(Extracted records)
# # # # # # #

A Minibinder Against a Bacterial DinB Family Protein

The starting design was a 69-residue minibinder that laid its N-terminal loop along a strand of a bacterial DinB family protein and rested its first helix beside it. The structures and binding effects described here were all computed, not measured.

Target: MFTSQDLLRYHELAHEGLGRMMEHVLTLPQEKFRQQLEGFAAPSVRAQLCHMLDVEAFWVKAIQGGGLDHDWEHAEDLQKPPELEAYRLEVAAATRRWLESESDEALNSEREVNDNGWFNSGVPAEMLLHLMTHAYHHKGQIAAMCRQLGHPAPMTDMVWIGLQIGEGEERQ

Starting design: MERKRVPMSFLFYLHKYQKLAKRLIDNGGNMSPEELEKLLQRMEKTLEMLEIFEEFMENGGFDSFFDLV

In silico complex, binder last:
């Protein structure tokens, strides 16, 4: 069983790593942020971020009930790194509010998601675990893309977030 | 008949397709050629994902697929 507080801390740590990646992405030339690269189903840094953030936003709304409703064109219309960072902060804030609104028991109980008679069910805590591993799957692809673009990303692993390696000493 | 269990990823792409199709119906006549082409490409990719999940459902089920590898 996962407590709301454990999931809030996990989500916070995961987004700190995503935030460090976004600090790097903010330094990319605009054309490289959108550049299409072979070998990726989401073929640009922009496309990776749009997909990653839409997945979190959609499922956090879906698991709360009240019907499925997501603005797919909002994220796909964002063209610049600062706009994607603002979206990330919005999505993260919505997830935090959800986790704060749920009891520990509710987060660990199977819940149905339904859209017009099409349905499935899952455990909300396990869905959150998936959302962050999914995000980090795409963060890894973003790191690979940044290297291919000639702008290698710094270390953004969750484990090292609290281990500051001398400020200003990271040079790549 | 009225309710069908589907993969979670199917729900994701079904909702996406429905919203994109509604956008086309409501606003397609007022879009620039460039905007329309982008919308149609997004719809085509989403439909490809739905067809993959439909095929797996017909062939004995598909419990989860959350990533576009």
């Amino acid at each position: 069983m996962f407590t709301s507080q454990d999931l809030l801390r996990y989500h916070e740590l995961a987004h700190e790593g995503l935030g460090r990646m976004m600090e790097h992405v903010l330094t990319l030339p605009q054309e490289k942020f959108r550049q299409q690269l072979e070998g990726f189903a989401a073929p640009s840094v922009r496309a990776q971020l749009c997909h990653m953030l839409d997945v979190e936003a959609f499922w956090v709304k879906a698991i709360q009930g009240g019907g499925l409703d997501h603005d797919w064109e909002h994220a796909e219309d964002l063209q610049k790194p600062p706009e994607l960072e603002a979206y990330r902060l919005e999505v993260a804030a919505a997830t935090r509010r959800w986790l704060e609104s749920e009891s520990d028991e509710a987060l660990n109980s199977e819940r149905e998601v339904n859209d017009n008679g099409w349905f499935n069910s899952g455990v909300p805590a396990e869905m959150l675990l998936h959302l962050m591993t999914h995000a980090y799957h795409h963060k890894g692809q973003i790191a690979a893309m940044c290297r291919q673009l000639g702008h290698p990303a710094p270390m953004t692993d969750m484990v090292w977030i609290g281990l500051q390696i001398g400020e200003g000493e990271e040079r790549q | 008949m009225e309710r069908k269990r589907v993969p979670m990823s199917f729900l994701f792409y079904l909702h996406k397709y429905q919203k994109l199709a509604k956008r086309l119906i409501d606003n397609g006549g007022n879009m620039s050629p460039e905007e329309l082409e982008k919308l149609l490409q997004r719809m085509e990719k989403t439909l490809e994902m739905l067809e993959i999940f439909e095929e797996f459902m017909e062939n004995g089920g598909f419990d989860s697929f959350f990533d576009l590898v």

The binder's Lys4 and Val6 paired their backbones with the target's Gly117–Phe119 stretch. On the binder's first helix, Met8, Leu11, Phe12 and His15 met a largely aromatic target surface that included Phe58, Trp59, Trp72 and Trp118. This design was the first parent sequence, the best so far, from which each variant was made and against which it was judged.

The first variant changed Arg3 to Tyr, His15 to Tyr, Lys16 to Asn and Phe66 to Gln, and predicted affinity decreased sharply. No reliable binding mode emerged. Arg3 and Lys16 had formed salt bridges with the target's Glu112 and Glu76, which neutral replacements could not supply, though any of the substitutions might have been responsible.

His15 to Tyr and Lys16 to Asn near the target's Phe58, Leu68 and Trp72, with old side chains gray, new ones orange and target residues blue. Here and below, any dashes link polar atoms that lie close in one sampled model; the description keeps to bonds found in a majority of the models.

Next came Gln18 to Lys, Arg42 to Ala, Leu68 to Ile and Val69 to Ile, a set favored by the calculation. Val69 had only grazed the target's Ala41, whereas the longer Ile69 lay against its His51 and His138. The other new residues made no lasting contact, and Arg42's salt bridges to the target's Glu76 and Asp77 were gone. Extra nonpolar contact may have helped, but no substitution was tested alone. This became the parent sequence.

# # # # # # #

*Work instructions*. Only the number should be given: the count of lines above that hold the word "bridges".

*Written response*. 2